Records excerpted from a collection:
════════
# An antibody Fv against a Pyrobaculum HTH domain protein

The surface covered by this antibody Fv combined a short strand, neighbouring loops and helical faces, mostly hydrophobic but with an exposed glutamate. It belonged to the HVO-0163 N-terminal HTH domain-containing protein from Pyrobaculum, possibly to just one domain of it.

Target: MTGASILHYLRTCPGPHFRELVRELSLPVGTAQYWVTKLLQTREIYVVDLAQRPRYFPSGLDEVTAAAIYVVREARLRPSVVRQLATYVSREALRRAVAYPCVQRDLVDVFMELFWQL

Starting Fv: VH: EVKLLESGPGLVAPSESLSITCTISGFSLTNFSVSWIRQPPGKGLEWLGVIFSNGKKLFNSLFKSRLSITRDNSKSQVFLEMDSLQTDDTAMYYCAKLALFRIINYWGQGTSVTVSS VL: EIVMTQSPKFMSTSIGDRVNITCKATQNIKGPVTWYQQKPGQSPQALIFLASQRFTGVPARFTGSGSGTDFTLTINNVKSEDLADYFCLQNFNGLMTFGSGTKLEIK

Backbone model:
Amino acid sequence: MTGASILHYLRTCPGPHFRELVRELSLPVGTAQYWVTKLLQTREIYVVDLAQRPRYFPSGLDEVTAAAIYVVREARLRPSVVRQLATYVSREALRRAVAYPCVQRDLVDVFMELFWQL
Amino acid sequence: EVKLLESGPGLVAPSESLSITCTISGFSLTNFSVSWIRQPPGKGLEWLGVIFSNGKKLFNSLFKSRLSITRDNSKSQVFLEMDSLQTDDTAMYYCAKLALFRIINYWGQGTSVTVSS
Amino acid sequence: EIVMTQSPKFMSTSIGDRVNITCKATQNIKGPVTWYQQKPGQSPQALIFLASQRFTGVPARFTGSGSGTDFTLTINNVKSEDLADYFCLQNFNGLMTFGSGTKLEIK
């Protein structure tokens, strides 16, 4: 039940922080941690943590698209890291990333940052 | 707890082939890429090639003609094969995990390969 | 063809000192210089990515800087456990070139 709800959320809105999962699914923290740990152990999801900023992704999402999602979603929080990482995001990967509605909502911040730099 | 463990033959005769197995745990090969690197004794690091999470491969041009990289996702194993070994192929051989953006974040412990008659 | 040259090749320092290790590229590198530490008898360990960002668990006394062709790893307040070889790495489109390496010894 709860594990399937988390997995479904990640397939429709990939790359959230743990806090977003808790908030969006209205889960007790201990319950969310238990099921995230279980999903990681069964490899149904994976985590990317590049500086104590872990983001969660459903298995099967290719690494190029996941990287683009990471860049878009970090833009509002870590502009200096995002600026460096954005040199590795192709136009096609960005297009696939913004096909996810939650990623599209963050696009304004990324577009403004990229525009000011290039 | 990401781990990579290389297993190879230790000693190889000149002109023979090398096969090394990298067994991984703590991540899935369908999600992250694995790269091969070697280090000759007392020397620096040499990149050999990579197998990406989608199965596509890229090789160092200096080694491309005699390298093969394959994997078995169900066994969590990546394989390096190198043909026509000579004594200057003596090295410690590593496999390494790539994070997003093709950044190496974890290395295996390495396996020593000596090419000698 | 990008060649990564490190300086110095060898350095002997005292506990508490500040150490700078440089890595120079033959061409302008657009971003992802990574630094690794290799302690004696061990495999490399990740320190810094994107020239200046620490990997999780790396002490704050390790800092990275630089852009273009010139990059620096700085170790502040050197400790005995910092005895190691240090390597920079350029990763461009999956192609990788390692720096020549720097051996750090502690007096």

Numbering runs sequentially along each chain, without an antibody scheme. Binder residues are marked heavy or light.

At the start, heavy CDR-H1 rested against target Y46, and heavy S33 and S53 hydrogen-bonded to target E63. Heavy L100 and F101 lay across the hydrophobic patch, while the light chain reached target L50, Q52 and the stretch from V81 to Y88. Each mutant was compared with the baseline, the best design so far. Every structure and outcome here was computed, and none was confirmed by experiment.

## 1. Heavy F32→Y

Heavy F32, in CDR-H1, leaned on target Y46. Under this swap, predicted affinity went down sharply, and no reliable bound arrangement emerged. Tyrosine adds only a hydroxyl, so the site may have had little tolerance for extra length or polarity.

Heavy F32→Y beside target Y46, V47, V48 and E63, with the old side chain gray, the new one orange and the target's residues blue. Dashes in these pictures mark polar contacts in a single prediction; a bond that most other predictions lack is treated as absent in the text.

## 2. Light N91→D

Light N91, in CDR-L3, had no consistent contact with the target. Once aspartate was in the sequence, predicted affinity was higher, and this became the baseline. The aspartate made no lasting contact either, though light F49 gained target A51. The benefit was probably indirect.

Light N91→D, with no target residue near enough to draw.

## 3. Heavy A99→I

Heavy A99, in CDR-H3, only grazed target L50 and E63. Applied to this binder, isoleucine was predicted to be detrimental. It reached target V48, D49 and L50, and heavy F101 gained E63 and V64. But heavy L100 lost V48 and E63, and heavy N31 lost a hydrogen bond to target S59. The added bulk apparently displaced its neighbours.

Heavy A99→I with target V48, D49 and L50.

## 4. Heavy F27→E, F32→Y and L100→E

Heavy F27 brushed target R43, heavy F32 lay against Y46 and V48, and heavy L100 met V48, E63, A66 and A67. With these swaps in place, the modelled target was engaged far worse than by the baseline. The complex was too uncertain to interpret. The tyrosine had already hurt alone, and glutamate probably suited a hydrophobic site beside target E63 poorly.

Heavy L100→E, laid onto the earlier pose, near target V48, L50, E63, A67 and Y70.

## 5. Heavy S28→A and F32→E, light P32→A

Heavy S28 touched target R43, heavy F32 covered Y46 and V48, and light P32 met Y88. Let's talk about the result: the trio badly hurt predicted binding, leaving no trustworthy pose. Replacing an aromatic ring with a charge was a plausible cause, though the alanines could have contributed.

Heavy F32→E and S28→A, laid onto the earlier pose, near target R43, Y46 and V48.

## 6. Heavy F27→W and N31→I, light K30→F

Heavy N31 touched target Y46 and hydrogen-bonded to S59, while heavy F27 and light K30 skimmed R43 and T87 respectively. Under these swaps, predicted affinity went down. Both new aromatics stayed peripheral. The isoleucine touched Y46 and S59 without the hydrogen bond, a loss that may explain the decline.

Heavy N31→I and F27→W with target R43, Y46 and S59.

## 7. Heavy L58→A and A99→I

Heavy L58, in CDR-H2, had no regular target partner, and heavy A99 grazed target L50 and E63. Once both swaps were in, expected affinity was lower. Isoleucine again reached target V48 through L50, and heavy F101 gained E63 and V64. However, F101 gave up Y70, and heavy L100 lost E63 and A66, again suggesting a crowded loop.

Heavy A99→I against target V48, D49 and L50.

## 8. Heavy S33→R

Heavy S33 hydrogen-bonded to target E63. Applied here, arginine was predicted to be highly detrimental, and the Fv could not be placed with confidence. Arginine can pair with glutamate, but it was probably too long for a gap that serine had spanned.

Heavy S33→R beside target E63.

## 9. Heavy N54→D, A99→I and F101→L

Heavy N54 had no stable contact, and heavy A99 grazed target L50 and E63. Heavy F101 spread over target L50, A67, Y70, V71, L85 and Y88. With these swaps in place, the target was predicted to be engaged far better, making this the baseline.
════════
Work instruction - Using the data above, reproduce exactly the lines between those holding "Heavy F32→Y beside" and "Heavy A99, in", inclusive, and no others.

Worked solution -
Heavy F32→Y beside target Y46, V47, V48 and E63, with the old side chain gray, the new one orange and the target's residues blue. Dashes in these pictures mark polar contacts in a single prediction; a bond that most other predictions lack is treated as absent in the text.

## 2. Light N91→D

Light N91, in CDR-L3, had no consistent contact with the target. Once aspartate was in the sequence, predicted affinity was higher, and this became the baseline. The aspartate made no lasting contact either, though light F49 gained target A51. The benefit was probably indirect.

Light N91→D, with no target residue near enough to draw.

## 3. Heavy A99→I

Heavy A99, in CDR-H3, only grazed target L50 and E63. Applied to this binder, isoleucine was predicted to be detrimental. It reached target V48, D49 and L50, and heavy F101 gained E63 and V64. But heavy L100 lost V48 and E63, and heavy N31 lost a hydrogen bond to target S59. The added bulk apparently displaced its neighbours.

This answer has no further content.